◆ Exercise prompt:
Copy exactly the lines from the start of the data below through the one that carries "Predicted complex (target, then", and only those.

◆ Records for the exercise:
[Start of section]
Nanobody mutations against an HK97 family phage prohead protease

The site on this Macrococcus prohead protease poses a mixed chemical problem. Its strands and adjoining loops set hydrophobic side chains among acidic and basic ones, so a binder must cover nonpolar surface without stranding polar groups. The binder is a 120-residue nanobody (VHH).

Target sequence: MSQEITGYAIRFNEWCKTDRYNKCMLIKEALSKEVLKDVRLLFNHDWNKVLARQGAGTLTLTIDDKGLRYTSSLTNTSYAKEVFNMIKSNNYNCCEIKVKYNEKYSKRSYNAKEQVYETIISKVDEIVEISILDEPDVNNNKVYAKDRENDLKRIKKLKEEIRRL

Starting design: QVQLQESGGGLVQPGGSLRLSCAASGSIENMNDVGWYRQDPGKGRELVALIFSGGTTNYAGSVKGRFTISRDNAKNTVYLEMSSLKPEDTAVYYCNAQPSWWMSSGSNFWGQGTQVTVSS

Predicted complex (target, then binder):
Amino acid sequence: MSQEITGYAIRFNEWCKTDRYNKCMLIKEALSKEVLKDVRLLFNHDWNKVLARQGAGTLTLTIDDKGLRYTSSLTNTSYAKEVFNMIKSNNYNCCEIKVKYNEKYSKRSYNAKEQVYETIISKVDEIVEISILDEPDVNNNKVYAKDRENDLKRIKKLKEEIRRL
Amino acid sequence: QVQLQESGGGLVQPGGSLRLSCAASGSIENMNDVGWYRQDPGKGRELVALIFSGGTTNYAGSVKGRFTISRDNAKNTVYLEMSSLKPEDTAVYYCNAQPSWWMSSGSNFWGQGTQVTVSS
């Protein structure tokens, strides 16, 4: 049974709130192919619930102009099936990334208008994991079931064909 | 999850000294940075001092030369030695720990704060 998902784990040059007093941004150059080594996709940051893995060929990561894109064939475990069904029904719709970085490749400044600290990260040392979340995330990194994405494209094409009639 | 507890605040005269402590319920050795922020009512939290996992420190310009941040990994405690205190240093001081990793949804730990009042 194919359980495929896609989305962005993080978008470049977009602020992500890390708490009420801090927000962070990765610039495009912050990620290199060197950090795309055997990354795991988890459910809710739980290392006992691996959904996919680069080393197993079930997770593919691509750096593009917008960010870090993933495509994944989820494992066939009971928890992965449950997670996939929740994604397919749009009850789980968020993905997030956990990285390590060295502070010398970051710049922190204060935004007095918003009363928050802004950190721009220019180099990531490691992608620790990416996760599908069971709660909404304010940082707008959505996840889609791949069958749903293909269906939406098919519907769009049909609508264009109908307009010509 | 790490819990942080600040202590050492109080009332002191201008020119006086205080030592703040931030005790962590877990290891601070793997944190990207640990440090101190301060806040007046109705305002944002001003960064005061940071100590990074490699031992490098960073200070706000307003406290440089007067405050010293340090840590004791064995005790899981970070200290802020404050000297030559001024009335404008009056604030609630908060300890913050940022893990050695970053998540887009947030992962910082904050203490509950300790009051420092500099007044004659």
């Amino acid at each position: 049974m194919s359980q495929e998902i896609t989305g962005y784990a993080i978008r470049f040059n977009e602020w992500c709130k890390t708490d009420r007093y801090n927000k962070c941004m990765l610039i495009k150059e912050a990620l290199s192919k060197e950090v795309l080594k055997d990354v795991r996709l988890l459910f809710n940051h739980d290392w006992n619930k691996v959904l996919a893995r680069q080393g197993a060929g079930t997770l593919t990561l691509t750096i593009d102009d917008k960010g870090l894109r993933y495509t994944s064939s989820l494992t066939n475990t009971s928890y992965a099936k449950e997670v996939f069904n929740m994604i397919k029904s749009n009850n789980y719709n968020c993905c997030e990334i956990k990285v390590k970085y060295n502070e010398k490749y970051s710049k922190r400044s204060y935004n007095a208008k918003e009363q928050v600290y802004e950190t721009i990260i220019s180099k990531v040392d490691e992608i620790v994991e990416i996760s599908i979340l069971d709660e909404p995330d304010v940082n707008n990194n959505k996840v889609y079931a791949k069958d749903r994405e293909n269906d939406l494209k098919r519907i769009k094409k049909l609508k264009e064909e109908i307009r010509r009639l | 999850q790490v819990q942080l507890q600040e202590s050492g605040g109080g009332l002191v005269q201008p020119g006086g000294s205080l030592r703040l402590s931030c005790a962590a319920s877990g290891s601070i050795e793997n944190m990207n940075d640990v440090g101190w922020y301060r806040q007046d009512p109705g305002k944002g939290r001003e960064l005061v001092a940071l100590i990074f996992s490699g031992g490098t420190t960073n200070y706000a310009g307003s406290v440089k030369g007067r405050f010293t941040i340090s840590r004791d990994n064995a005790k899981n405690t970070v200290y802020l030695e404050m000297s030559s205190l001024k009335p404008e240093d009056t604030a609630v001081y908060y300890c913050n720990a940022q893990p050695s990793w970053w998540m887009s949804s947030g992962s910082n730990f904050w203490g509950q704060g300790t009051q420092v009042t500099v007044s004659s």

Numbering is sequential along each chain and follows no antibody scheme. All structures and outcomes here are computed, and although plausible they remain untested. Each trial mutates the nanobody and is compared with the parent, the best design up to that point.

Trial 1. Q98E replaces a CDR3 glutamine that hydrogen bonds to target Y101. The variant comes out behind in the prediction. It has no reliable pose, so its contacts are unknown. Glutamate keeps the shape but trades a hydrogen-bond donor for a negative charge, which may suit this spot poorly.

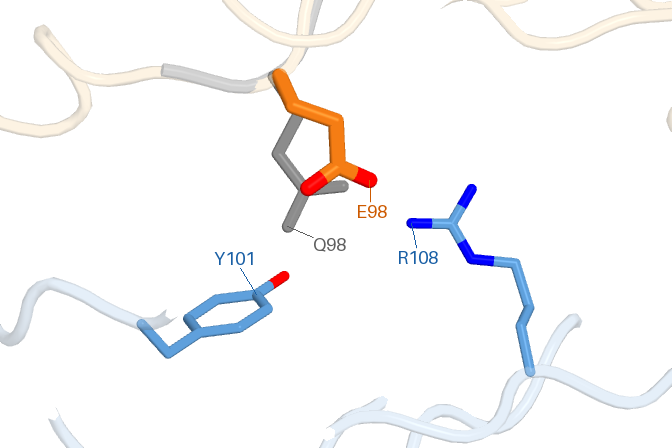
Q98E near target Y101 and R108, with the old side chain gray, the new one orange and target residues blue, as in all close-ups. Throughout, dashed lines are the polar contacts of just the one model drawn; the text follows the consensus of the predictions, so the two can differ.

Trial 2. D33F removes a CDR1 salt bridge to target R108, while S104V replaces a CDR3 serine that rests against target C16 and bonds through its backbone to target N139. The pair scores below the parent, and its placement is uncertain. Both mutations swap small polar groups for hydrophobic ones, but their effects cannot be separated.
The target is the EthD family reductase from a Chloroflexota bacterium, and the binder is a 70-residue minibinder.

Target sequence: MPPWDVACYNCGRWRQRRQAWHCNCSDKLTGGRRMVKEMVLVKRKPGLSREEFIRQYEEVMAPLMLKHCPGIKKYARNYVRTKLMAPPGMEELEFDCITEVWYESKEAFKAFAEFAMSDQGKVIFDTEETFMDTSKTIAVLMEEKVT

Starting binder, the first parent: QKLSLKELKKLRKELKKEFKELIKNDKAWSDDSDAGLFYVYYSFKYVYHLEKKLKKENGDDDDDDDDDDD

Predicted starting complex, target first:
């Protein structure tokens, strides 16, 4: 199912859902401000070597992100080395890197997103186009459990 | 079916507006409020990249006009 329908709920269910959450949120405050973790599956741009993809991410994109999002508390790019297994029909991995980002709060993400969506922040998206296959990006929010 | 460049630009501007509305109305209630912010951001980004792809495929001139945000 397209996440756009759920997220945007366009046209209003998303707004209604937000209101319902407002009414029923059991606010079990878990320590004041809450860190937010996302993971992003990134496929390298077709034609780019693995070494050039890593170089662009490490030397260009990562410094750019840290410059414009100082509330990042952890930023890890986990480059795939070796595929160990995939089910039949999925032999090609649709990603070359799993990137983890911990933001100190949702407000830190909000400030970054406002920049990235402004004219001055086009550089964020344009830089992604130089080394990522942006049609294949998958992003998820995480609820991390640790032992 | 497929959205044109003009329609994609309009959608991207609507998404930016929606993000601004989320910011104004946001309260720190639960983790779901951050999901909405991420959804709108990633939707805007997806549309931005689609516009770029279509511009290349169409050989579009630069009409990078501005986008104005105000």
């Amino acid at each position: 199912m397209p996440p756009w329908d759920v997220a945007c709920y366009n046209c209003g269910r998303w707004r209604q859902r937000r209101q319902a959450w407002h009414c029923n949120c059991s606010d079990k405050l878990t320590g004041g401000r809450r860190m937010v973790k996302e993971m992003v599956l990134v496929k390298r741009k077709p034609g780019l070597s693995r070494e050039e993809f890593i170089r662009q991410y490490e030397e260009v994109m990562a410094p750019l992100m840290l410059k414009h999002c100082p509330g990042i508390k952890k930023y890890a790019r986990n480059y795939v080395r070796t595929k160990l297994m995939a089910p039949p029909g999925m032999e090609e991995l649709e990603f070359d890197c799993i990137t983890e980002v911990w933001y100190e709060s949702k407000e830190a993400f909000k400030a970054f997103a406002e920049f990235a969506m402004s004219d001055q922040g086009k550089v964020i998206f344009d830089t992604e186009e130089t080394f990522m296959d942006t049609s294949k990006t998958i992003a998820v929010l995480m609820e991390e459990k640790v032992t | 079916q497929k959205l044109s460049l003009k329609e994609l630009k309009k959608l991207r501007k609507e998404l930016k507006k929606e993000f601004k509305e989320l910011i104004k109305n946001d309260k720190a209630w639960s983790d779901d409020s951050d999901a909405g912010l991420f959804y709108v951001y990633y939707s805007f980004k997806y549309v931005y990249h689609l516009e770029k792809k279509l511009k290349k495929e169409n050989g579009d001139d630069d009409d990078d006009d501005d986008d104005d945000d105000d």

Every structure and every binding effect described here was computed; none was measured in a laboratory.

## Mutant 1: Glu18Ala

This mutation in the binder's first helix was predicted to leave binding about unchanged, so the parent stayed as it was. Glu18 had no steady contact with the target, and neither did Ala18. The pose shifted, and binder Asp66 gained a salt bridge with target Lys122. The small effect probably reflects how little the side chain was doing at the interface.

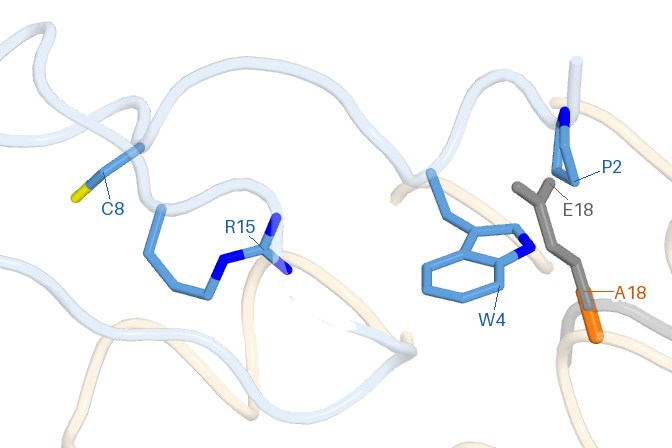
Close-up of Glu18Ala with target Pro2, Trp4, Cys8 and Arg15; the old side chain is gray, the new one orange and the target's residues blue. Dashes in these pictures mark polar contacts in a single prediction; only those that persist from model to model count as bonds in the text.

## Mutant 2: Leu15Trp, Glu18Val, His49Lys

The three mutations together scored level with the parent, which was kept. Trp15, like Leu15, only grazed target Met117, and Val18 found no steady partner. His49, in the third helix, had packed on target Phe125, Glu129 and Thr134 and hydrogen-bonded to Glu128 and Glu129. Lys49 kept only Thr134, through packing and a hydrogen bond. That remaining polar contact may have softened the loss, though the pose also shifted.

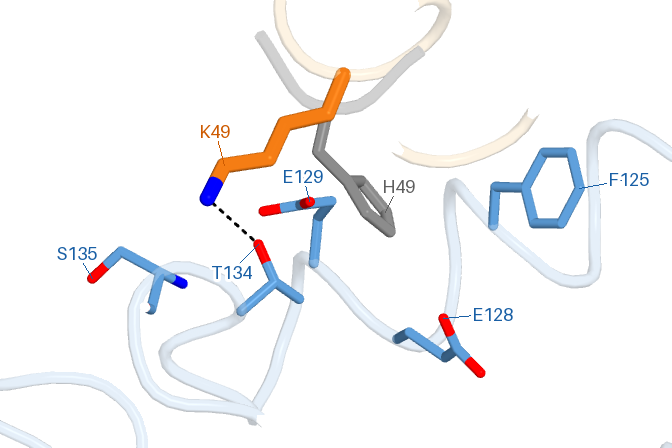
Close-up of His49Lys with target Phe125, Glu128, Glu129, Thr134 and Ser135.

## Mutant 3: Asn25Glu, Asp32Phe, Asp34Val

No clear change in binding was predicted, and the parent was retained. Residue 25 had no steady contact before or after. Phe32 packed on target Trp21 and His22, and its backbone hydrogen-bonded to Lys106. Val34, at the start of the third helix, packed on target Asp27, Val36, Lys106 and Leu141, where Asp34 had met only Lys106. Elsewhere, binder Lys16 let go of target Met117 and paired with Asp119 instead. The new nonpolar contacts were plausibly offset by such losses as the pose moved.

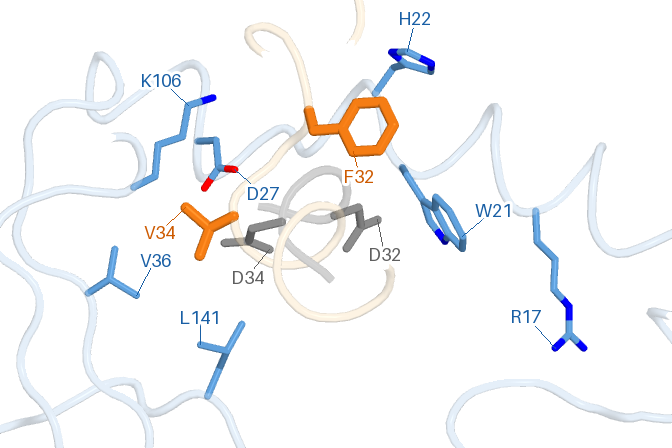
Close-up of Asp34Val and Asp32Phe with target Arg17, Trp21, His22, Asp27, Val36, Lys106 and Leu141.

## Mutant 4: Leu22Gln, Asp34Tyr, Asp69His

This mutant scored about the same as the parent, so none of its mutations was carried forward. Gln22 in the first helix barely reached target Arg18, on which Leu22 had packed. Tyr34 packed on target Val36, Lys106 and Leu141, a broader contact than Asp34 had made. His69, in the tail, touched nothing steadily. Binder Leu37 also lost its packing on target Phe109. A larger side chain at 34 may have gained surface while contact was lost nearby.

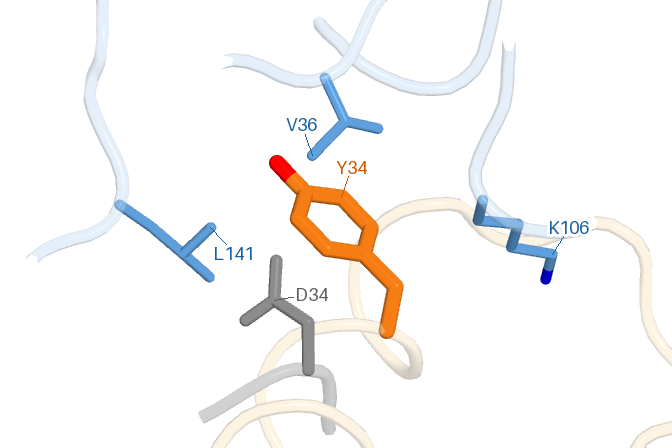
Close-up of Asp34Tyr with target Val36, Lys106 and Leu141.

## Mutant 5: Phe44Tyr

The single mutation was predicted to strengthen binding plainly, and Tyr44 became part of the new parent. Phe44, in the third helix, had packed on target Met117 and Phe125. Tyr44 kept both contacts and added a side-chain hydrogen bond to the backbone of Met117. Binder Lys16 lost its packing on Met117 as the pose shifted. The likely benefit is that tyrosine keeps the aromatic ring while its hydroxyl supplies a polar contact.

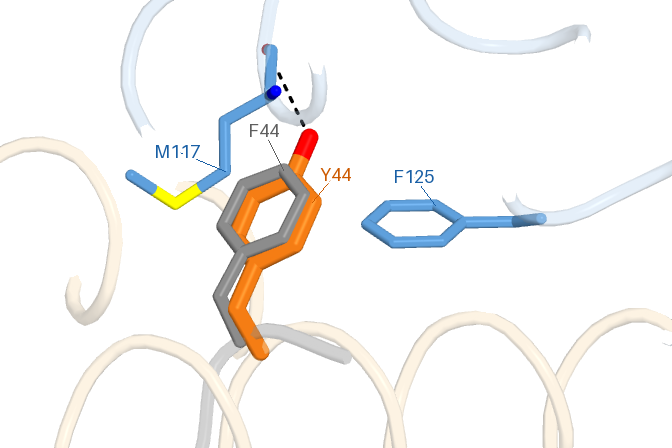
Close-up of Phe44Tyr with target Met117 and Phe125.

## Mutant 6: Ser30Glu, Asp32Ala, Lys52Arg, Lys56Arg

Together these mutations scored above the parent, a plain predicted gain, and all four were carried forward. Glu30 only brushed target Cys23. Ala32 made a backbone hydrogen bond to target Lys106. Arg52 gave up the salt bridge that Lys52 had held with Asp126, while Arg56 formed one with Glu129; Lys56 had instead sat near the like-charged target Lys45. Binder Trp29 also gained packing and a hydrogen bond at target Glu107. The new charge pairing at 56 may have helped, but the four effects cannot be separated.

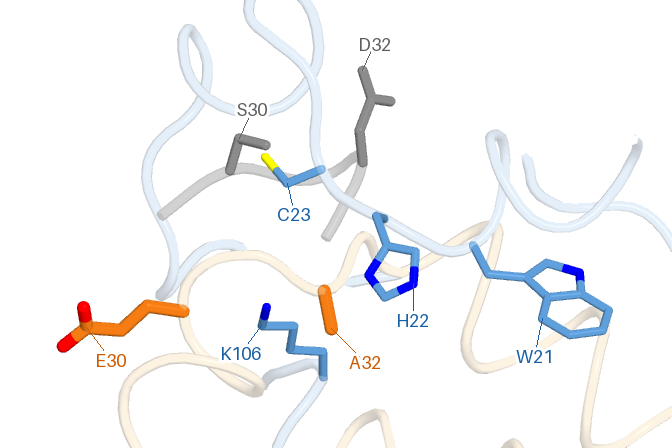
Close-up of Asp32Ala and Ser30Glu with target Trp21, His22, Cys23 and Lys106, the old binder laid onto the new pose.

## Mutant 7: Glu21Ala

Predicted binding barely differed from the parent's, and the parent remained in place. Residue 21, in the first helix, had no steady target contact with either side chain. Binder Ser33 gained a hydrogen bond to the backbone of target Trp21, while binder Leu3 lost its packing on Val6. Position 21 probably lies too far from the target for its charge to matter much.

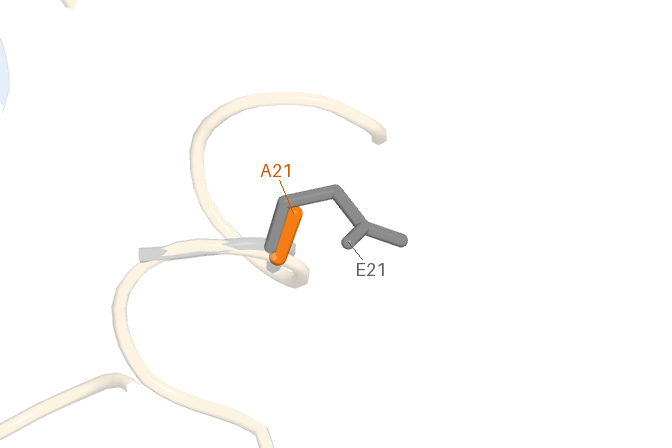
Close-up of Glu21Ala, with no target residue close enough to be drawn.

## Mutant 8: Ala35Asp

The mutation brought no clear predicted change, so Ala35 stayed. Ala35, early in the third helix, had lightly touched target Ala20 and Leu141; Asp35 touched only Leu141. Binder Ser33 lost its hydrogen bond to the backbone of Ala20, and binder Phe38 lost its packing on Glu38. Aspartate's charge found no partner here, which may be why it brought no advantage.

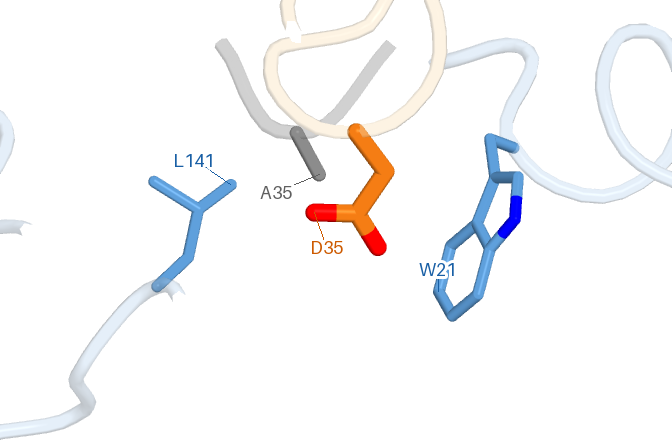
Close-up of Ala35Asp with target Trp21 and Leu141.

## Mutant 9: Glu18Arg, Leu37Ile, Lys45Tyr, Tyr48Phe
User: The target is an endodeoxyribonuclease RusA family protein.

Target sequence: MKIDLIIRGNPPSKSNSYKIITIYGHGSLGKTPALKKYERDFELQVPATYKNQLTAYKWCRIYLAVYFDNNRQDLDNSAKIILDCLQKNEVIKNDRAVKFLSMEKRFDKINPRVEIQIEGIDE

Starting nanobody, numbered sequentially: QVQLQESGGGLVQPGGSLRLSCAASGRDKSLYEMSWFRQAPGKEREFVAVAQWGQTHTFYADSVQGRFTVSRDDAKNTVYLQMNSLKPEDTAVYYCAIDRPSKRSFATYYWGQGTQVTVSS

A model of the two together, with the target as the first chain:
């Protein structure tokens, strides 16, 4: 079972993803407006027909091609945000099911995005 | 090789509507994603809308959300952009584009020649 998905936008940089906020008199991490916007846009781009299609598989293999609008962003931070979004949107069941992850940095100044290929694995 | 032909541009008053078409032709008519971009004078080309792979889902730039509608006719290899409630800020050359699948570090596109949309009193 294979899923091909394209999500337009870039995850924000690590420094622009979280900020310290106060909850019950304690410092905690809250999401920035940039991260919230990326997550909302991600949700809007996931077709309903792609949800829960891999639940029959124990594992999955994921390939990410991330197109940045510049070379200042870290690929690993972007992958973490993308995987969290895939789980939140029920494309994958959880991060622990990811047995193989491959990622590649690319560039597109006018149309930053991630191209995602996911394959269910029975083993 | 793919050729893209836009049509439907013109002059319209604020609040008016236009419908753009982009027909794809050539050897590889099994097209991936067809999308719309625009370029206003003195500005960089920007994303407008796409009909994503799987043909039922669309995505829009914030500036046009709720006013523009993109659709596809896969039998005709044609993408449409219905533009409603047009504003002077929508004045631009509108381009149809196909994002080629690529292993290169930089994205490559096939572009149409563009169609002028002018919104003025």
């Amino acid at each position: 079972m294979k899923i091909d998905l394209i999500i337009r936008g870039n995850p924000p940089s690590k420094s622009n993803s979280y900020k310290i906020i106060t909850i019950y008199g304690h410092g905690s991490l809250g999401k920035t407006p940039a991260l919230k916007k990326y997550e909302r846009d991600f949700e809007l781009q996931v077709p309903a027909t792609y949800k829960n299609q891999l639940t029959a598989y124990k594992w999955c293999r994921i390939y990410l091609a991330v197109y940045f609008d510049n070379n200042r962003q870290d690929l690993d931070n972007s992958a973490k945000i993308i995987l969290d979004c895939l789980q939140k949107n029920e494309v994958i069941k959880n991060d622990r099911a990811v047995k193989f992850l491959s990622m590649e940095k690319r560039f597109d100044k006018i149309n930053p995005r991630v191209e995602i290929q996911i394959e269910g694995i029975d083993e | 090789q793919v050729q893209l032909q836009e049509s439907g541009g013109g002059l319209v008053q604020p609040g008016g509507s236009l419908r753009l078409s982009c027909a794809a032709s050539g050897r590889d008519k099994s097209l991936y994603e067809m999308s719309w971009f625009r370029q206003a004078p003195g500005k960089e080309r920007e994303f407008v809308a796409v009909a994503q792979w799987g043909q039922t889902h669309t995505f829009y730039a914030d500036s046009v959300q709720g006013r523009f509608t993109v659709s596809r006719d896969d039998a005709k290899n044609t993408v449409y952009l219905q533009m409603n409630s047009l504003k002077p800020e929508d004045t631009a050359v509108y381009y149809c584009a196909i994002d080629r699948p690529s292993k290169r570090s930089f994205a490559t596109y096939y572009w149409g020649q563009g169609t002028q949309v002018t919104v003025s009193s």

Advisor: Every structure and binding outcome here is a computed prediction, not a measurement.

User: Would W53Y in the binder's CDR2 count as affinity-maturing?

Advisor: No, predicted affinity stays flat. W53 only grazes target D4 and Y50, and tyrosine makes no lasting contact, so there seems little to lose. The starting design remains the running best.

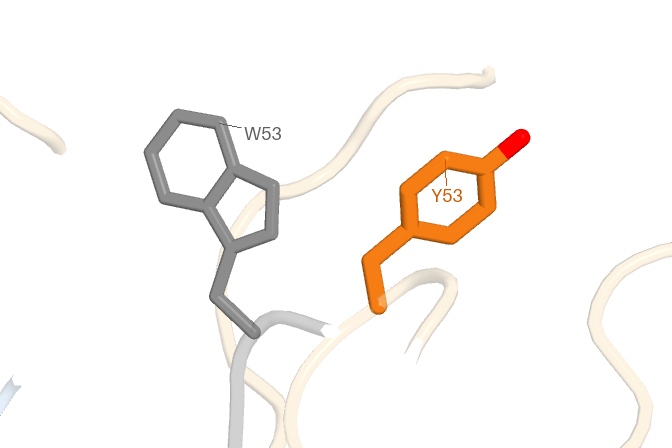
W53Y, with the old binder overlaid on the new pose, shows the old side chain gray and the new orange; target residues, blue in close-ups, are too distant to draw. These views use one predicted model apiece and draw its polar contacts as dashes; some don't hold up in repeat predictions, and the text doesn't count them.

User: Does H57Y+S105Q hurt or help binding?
[End of section]
◆ Response area:
Nanobody mutations against an HK97 family phage prohead protease

The site on this Macrococcus prohead protease poses a mixed chemical problem. Its strands and adjoining loops set hydrophobic side chains among acidic and basic ones, so a binder must cover nonpolar surface without stranding polar groups. The binder is a 120-residue nanobody (VHH).

Target sequence: MSQEITGYAIRFNEWCKTDRYNKCMLIKEALSKEVLKDVRLLFNHDWNKVLARQGAGTLTLTIDDKGLRYTSSLTNTSYAKEVFNMIKSNNYNCCEIKVKYNEKYSKRSYNAKEQVYETIISKVDEIVEISILDEPDVNNNKVYAKDRENDLKRIKKLKEEIRRL

Starting design: QVQLQESGGGLVQPGGSLRLSCAASGSIENMNDVGWYRQDPGKGRELVALIFSGGTTNYAGSVKGRFTISRDNAKNTVYLEMSSLKPEDTAVYYCNAQPSWWMSSGSNFWGQGTQVTVSS

Predicted complex (target, then binder):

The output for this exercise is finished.